Edda Klipp, Rune Linding, Caren Tischendorf
01.01.2022 − 31.12.2023
Within the cell, a spatio-temporal network of protein interactions is responsible for signal transduction. The rate of transmission depends on the spatial organization of the cell as well as the number of individual proteins involved. The number of molecules differs between a few dozens scaffolding proteins and thousands for the final MAP kinase, which is responsible for transducing the signal from the membrane bound protein complexes towards the cell’s nucleus. Abnormal regulation of MAPK cascades contributes to cancer. This project aims to better understand the influence that the spatial organization of a cell has on the organization of protein complexes and thus the efficacy of cell signaling.
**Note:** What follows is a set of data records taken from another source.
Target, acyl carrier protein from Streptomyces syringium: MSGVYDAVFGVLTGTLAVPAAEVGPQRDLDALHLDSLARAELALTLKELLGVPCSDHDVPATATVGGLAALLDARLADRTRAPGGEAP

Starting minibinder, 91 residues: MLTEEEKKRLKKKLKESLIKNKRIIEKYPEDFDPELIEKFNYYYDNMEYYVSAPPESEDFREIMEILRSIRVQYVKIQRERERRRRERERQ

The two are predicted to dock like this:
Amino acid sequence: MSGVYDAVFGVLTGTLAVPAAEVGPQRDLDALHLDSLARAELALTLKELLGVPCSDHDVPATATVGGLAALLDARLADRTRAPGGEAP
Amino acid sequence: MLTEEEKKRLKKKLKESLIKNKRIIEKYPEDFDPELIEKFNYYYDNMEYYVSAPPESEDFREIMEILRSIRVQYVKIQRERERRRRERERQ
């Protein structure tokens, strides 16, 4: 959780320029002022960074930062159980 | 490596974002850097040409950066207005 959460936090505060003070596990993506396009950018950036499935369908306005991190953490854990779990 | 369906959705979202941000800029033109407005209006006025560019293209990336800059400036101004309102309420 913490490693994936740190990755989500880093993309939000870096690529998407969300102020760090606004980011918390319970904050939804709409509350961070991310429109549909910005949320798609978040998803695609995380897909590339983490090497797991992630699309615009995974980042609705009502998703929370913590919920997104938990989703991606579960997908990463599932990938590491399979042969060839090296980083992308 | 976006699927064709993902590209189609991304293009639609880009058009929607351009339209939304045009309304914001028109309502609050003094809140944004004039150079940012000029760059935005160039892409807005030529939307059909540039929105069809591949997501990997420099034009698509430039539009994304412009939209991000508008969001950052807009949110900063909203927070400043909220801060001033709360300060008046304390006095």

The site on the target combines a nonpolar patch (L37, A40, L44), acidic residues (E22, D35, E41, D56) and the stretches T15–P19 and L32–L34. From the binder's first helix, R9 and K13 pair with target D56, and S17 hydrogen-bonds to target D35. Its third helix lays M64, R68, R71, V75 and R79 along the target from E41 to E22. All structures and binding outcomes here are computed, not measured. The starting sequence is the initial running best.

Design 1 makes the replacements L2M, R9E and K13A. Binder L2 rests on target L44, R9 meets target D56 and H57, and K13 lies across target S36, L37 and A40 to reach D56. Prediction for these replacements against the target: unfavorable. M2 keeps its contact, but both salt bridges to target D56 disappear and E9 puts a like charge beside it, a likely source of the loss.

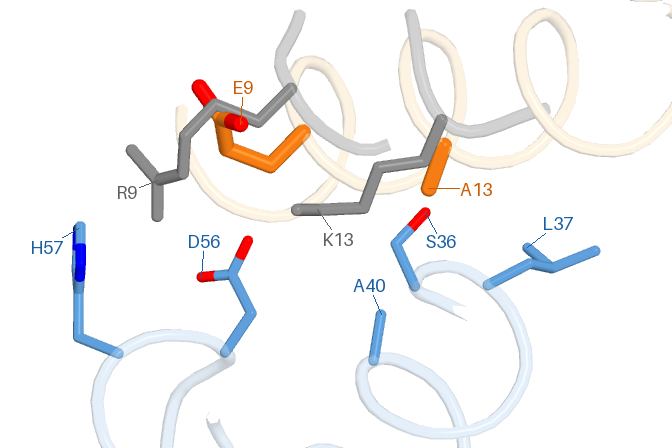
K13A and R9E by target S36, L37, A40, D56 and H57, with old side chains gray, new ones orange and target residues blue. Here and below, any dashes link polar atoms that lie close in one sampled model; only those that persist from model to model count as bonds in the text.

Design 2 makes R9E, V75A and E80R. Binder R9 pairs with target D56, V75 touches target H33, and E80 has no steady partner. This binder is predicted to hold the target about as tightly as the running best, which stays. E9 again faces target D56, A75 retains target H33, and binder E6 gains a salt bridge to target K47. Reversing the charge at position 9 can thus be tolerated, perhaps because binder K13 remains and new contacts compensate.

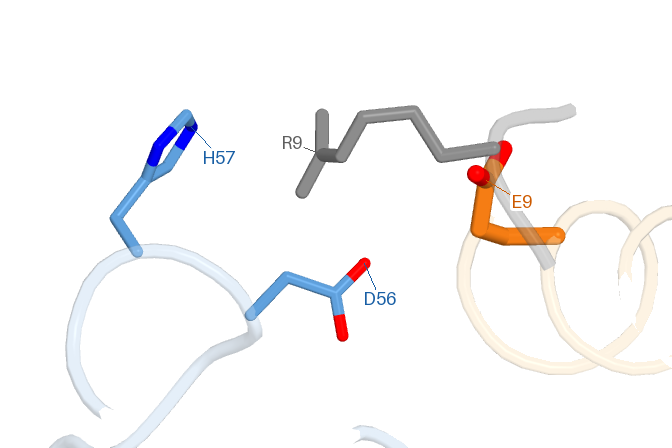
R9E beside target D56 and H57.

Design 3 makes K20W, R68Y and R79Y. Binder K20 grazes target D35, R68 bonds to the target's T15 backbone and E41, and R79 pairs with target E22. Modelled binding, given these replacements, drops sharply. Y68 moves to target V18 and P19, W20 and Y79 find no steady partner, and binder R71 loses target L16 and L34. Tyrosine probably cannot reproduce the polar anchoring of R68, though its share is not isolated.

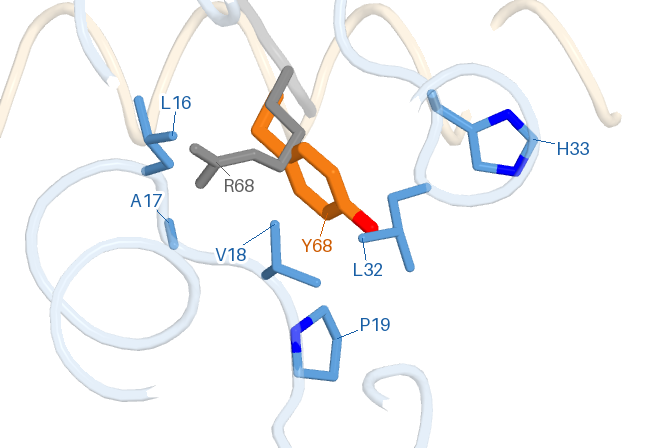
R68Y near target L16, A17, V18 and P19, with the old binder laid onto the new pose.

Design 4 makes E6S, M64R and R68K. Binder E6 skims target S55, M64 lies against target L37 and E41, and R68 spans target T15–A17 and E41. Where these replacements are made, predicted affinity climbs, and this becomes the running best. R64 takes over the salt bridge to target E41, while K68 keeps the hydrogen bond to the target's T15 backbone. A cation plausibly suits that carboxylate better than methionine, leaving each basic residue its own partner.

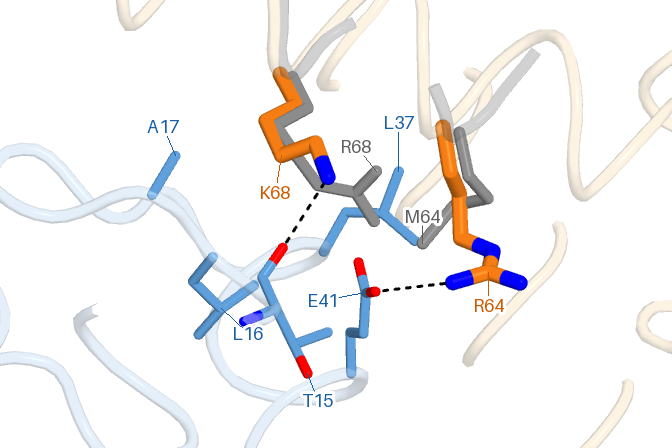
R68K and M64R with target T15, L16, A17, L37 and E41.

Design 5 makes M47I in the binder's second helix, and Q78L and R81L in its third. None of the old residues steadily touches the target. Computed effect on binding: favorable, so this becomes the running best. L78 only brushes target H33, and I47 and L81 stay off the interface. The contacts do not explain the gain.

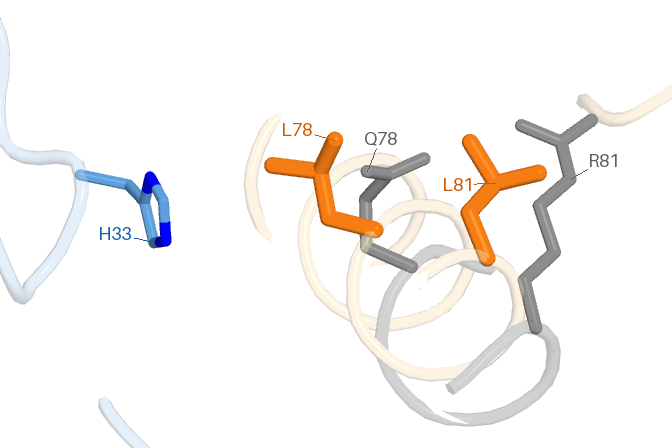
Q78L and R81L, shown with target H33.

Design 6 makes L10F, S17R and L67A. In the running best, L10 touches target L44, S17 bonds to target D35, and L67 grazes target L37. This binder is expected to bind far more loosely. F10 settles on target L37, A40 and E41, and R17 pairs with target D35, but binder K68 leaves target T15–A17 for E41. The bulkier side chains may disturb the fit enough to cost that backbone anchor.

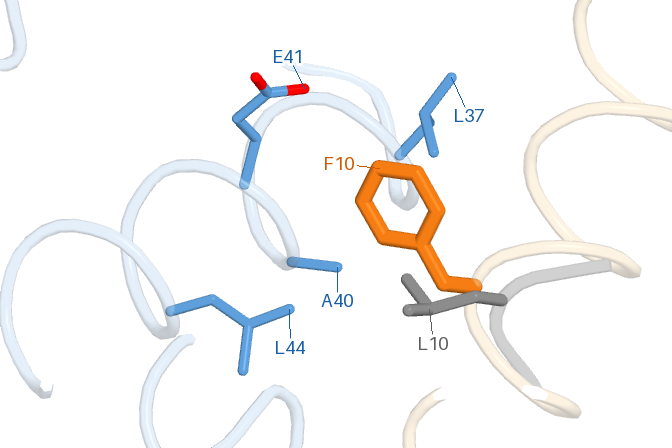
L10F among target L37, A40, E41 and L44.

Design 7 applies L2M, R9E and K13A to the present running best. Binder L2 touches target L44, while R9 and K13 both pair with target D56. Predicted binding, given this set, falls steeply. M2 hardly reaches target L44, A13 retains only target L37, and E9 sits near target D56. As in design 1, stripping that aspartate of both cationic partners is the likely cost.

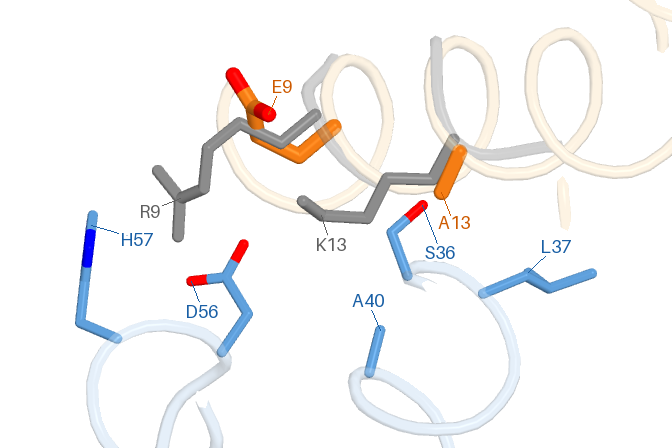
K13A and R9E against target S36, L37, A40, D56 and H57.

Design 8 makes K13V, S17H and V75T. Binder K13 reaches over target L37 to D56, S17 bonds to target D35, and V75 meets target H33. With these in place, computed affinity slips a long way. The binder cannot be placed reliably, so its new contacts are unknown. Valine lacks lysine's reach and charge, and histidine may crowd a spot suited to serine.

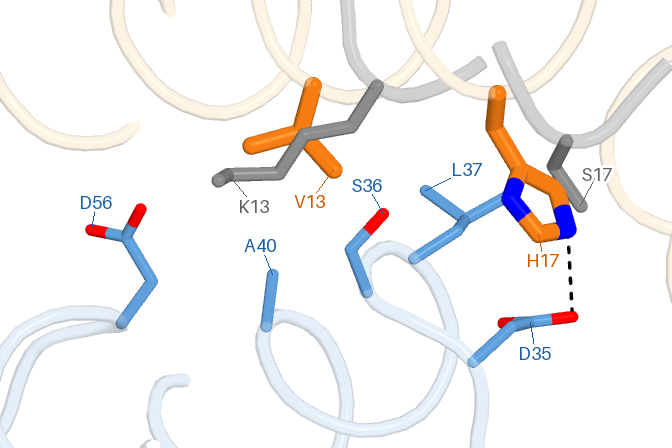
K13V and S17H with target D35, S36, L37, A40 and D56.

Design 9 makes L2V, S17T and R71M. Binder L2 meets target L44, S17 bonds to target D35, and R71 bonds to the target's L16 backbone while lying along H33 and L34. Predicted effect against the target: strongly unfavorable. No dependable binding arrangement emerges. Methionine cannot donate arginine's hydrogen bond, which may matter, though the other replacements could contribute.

Therefore, we develop a spatio-temporal agent-based model for protein complex formation and cell signalling. Simulation results will be compared to an available comprehensive dataset for breast cancer, comprising of time-resolved transcriptomic, (phosphor-)proteomic and imaging data.
The model will incorporate protein diffusion in two and three dimensions, describing membrane-bound and cytosolic movement of proteins respectively. Spatial restriction caused by intracellular organelles, which may limit the accessibility of protein (or shield the protein), are considered. By tracking the interactions of each protein, the underlying protein network can be extracted and analyzed.
A): Real cell microscopic image, B) Complex formation around EGF receptor, C) Schematic of cell with signaling proteins, D) Network graph representing the agent flow within a cell between neighboring subdomains (regions of interest). Reactions of agents are considered as processes on the nodes. Spatial movement of agents is allowed to neighboring subdomains and considered as flows from each node to their neighboring nodes connected by edges.